*WORK INSTRUCTION*: Each line of the records that includes "arginine" should be found and copied.

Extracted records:

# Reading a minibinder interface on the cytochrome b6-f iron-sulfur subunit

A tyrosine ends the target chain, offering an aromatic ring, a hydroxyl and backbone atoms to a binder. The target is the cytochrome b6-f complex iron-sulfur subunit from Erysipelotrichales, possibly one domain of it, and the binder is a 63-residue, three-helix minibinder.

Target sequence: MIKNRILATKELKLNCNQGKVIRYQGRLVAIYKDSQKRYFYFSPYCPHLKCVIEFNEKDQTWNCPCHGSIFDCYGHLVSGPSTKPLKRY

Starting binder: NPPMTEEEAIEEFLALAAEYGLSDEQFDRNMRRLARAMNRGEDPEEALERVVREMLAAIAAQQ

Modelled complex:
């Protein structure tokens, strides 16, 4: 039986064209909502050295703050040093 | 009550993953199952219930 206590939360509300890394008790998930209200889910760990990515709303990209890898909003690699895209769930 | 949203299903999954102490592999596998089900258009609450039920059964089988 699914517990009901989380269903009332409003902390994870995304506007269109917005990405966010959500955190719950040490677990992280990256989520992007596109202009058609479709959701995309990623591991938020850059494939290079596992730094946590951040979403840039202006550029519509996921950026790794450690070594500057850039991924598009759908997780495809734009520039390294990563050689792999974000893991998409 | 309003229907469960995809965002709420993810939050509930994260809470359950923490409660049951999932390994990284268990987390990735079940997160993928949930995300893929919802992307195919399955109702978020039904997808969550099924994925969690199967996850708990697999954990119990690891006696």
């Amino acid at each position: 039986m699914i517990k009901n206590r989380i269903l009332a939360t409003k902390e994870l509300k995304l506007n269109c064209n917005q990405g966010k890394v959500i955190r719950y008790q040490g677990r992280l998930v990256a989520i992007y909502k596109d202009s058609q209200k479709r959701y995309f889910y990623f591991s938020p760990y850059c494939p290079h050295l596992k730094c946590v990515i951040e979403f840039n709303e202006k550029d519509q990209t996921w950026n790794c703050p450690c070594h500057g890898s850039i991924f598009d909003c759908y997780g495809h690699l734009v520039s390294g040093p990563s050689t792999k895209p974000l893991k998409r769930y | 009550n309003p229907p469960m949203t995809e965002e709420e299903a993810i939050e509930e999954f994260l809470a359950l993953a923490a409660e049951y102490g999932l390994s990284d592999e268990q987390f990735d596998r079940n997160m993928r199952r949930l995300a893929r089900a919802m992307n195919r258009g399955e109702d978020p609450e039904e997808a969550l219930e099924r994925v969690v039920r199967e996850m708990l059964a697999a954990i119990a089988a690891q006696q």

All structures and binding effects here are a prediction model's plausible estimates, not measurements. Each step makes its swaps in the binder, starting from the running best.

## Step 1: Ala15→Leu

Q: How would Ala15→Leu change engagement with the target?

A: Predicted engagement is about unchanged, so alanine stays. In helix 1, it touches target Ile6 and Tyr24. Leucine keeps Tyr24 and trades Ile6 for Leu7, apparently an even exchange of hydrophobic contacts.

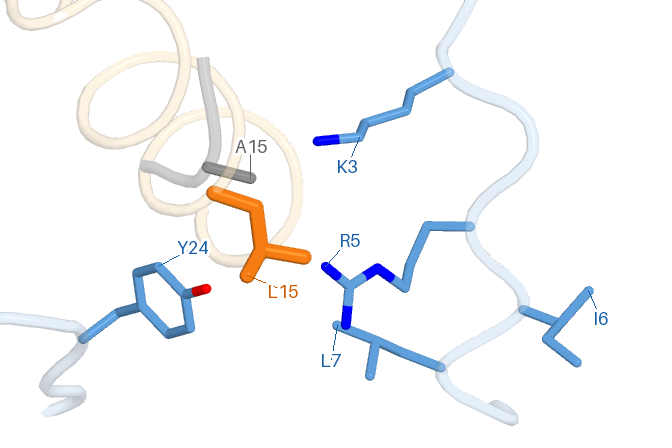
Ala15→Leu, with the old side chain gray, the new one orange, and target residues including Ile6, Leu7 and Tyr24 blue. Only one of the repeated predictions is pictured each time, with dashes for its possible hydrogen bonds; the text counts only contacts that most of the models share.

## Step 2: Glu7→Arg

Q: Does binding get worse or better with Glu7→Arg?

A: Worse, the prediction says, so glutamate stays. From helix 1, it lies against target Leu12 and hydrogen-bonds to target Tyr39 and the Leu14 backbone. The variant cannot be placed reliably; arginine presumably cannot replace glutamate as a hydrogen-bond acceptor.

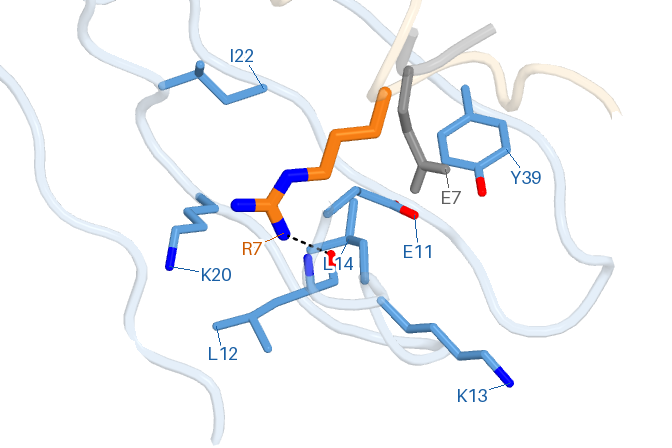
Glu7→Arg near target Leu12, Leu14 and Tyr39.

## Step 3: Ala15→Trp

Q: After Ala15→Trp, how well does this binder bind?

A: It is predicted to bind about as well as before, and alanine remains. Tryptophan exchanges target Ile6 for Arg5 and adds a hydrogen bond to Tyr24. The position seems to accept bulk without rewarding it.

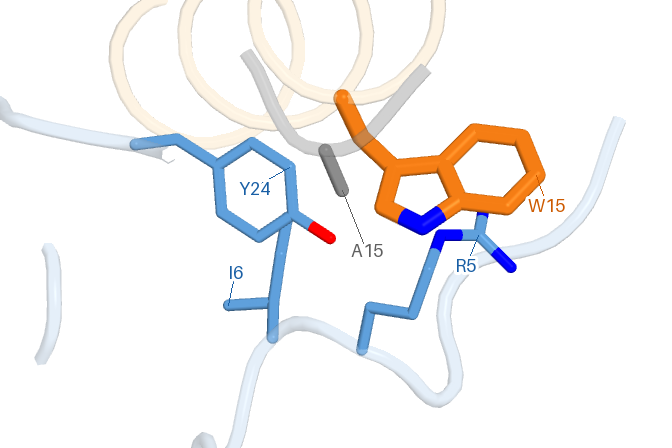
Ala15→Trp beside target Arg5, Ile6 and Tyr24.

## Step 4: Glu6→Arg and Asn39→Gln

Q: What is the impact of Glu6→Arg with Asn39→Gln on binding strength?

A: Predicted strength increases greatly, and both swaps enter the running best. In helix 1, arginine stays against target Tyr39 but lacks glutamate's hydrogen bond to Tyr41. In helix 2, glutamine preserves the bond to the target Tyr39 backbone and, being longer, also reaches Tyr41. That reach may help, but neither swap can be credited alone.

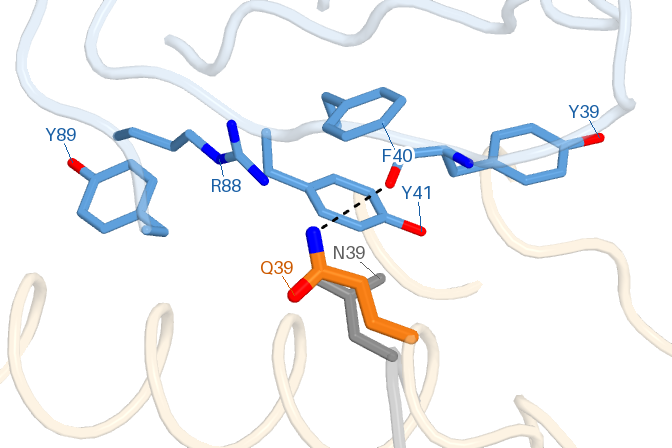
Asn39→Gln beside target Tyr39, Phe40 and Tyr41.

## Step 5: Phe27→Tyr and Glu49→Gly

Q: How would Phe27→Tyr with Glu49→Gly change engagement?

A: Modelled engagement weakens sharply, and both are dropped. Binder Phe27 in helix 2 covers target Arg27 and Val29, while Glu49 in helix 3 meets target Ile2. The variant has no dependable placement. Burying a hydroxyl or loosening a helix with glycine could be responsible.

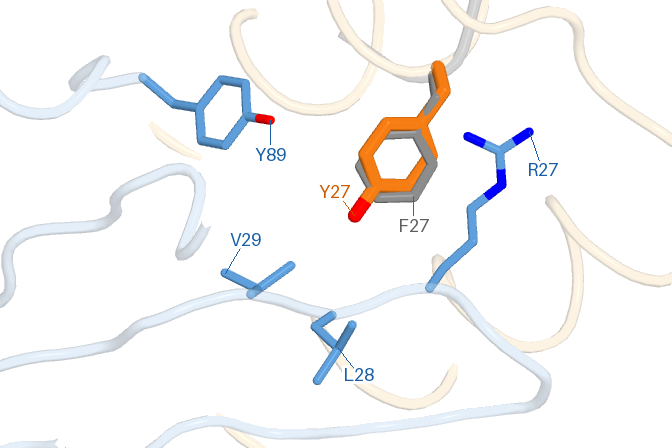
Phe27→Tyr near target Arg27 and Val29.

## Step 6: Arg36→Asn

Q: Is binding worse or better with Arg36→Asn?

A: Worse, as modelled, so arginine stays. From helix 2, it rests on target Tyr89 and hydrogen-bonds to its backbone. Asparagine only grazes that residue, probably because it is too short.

*OUTPUT*:
A: Worse, the prediction says, so glutamate stays. From helix 1, it lies against target Leu12 and hydrogen-bonds to target Tyr39 and the Leu14 backbone. The variant cannot be placed reliably; arginine presumably cannot replace glutamate as a hydrogen-bond acceptor.
A: Predicted strength increases greatly, and both swaps enter the running best. In helix 1, arginine stays against target Tyr39 but lacks glutamate's hydrogen bond to Tyr41. In helix 2, glutamine preserves the bond to the target Tyr39 backbone and, being longer, also reaches Tyr41. That reach may help, but neither swap can be credited alone.
A: Worse, as modelled, so arginine stays. From helix 2, it rests on target Tyr89 and hydrogen-bonds to its backbone. Asparagine only grazes that residue, probably because it is too short.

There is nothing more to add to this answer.